In the records that follow, find the line containing "Q: How would binding shift if" and the line containing "Q: How would binding shift with L16->I", then transcribe both and every line between them exactly, omitting pictures.

*** Data under study Section Begins ***

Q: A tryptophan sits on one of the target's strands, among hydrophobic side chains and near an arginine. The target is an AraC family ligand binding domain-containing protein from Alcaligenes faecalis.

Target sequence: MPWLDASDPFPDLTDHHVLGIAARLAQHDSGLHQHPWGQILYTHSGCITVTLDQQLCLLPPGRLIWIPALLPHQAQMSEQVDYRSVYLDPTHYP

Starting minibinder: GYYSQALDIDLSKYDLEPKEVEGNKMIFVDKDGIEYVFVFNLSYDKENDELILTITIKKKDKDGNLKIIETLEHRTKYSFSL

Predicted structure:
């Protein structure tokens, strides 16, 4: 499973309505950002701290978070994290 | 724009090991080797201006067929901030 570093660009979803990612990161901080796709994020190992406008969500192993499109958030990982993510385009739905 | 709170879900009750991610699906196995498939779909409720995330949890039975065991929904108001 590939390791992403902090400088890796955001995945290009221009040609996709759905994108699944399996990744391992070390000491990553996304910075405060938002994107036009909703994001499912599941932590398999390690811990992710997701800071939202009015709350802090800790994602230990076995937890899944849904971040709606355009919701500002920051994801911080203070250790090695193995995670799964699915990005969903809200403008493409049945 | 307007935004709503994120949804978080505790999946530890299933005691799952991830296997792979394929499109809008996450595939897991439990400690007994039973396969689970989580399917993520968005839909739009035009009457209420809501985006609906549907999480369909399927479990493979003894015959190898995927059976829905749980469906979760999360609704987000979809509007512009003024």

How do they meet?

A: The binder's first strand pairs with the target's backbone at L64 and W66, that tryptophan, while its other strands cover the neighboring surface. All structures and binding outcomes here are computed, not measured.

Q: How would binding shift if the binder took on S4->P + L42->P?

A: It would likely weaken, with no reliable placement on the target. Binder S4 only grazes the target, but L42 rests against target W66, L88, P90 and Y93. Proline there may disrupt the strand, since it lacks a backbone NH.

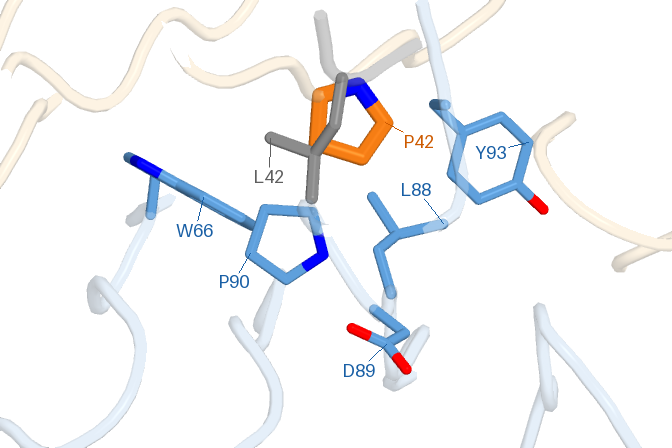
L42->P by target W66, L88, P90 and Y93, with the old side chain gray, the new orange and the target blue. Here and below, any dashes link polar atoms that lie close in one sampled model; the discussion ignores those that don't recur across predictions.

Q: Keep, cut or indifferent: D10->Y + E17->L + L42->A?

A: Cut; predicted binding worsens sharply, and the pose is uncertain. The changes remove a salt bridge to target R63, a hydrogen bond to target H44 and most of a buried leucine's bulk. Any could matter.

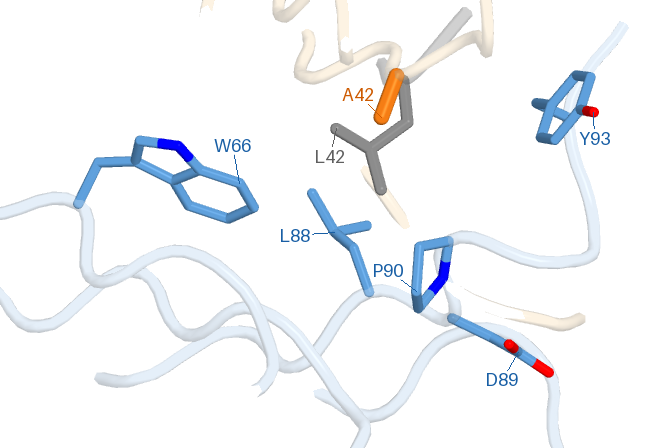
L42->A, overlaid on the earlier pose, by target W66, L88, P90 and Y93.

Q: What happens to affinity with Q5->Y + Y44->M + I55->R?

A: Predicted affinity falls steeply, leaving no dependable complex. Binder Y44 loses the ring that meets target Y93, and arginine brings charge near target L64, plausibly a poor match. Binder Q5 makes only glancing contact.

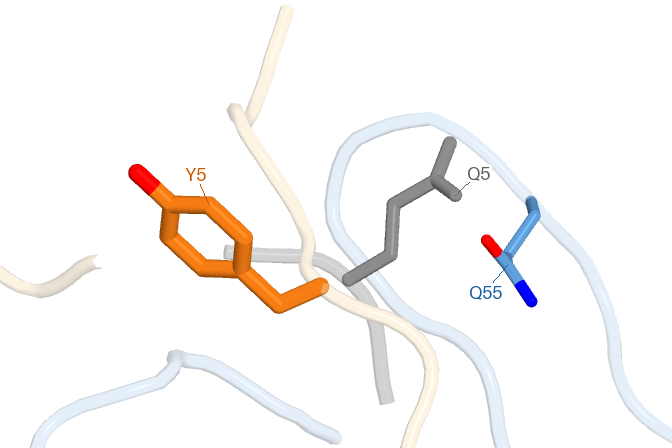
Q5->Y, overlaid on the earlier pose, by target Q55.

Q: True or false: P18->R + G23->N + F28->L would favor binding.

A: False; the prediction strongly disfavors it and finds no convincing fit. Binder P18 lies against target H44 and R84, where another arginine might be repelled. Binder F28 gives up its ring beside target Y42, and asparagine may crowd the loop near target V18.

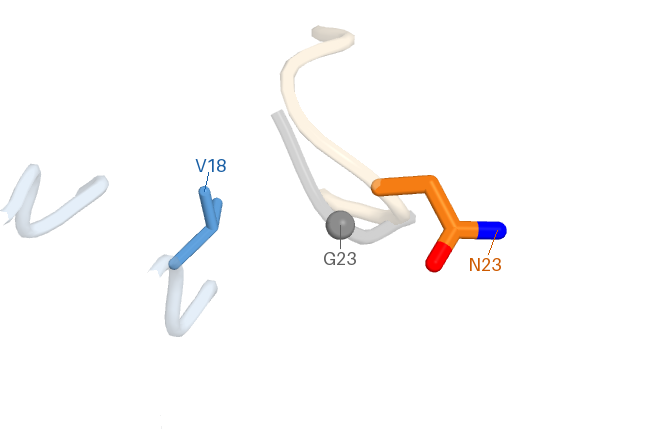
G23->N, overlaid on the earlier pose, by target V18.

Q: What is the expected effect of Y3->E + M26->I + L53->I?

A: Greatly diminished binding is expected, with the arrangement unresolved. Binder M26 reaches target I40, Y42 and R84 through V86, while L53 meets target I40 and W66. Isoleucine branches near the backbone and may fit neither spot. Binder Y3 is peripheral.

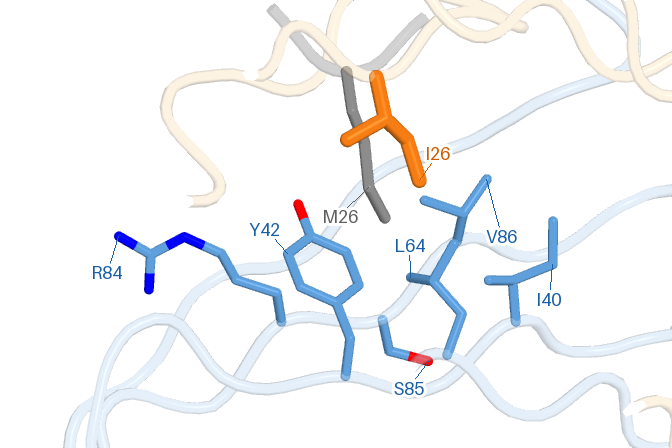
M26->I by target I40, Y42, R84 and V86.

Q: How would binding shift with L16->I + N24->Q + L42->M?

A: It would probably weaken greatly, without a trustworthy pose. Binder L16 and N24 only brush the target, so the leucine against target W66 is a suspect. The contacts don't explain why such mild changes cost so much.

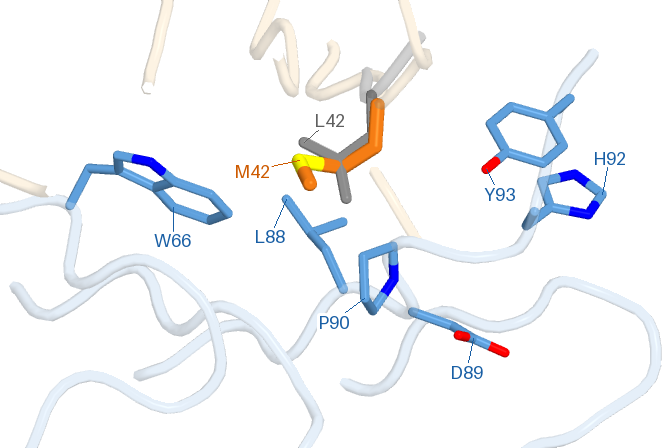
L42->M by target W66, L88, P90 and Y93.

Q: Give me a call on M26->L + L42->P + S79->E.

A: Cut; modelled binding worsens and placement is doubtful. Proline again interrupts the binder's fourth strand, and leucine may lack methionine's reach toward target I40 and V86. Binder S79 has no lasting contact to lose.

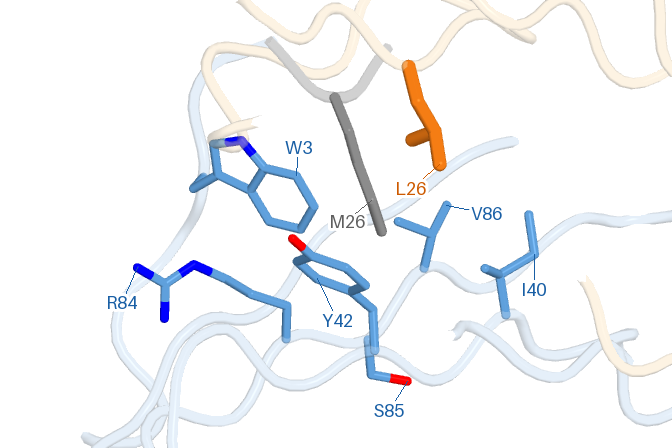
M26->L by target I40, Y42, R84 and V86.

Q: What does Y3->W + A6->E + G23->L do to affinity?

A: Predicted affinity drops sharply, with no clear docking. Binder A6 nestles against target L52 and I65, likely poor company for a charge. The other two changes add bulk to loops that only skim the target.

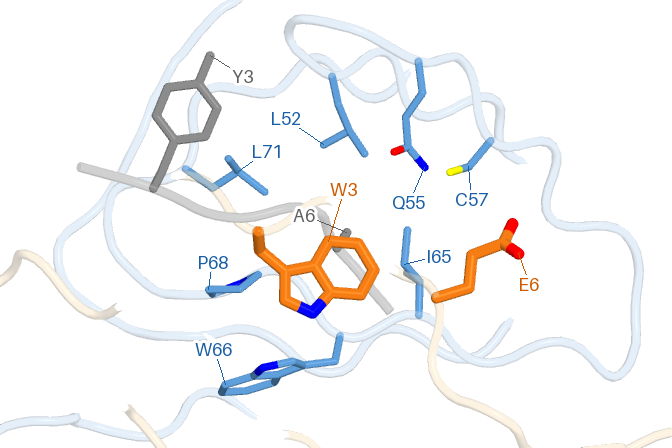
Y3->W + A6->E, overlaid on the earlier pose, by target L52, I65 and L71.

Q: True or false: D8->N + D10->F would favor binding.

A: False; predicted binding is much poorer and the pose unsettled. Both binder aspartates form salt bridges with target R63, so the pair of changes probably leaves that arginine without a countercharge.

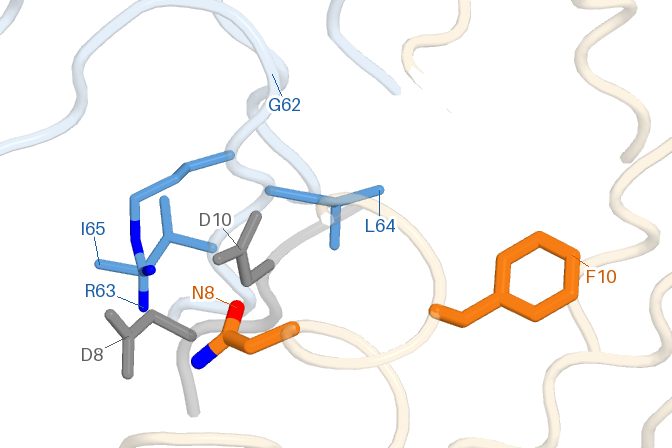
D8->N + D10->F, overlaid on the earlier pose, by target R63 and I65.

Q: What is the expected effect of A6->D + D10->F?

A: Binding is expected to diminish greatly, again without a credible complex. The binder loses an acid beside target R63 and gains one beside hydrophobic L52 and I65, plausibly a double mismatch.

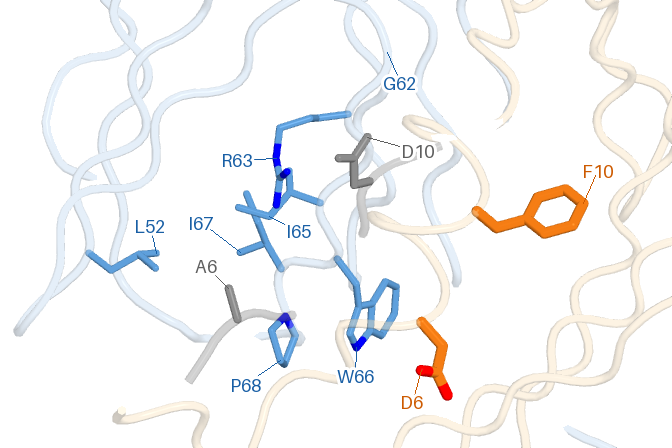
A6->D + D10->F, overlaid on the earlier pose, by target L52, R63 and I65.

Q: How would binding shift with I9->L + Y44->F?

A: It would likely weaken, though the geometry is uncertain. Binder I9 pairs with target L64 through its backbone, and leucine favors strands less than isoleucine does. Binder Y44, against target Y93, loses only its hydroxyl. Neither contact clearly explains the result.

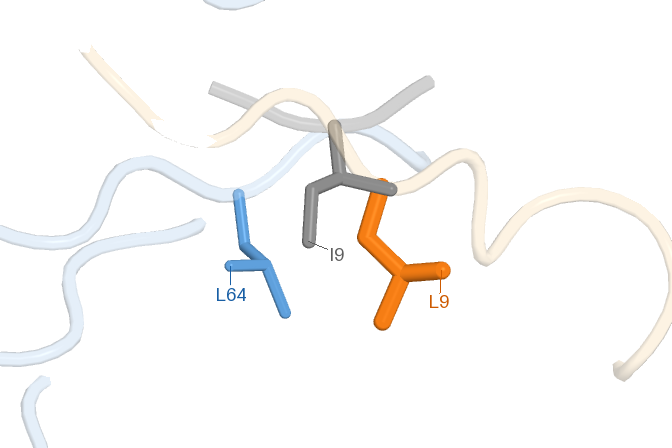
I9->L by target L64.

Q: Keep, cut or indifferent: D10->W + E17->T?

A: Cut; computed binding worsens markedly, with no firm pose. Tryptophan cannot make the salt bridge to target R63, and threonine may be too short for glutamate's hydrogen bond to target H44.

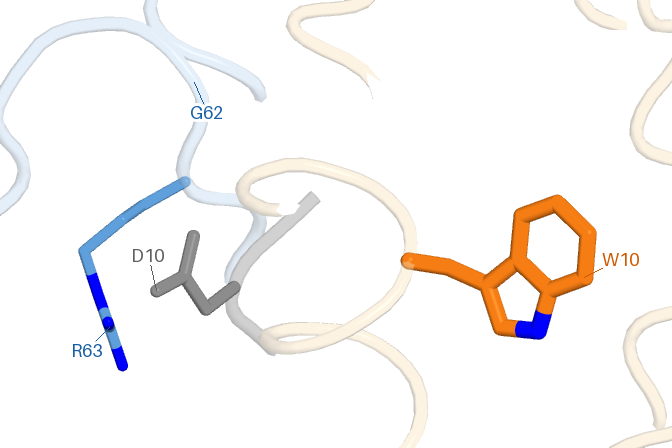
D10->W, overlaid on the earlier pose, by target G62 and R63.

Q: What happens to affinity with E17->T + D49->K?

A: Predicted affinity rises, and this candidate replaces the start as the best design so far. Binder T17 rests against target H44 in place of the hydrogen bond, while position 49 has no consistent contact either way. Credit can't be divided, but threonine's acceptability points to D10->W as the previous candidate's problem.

*** Data under study Section Ends ***

§ Task output:
Q: How would binding shift if the binder took on S4->P + L42->P?

A: It would likely weaken, with no reliable placement on the target. Binder S4 only grazes the target, but L42 rests against target W66, L88, P90 and Y93. Proline there may disrupt the strand, since it lacks a backbone NH.

L42->P by target W66, L88, P90 and Y93, with the old side chain gray, the new orange and the target blue. Here and below, any dashes link polar atoms that lie close in one sampled model; the discussion ignores those that don't recur across predictions.

Q: Keep, cut or indifferent: D10->Y + E17->L + L42->A?

A: Cut; predicted binding worsens sharply, and the pose is uncertain. The changes remove a salt bridge to target R63, a hydrogen bond to target H44 and most of a buried leucine's bulk. Any could matter.

L42->A, overlaid on the earlier pose, by target W66, L88, P90 and Y93.

Q: What happens to affinity with Q5->Y + Y44->M + I55->R?

A: Predicted affinity falls steeply, leaving no dependable complex. Binder Y44 loses the ring that meets target Y93, and arginine brings charge near target L64, plausibly a poor match. Binder Q5 makes only glancing contact.

Q5->Y, overlaid on the earlier pose, by target Q55.

Q: True or false: P18->R + G23->N + F28->L would favor binding.

A: False; the prediction strongly disfavors it and finds no convincing fit. Binder P18 lies against target H44 and R84, where another arginine might be repelled. Binder F28 gives up its ring beside target Y42, and asparagine may crowd the loop near target V18.

G23->N, overlaid on the earlier pose, by target V18.

Q: What is the expected effect of Y3->E + M26->I + L53->I?

A: Greatly diminished binding is expected, with the arrangement unresolved. Binder M26 reaches target I40, Y42 and R84 through V86, while L53 meets target I40 and W66. Isoleucine branches near the backbone and may fit neither spot. Binder Y3 is peripheral.

M26->I by target I40, Y42, R84 and V86.

Q: How would binding shift with L16->I + N24->Q + L42->M?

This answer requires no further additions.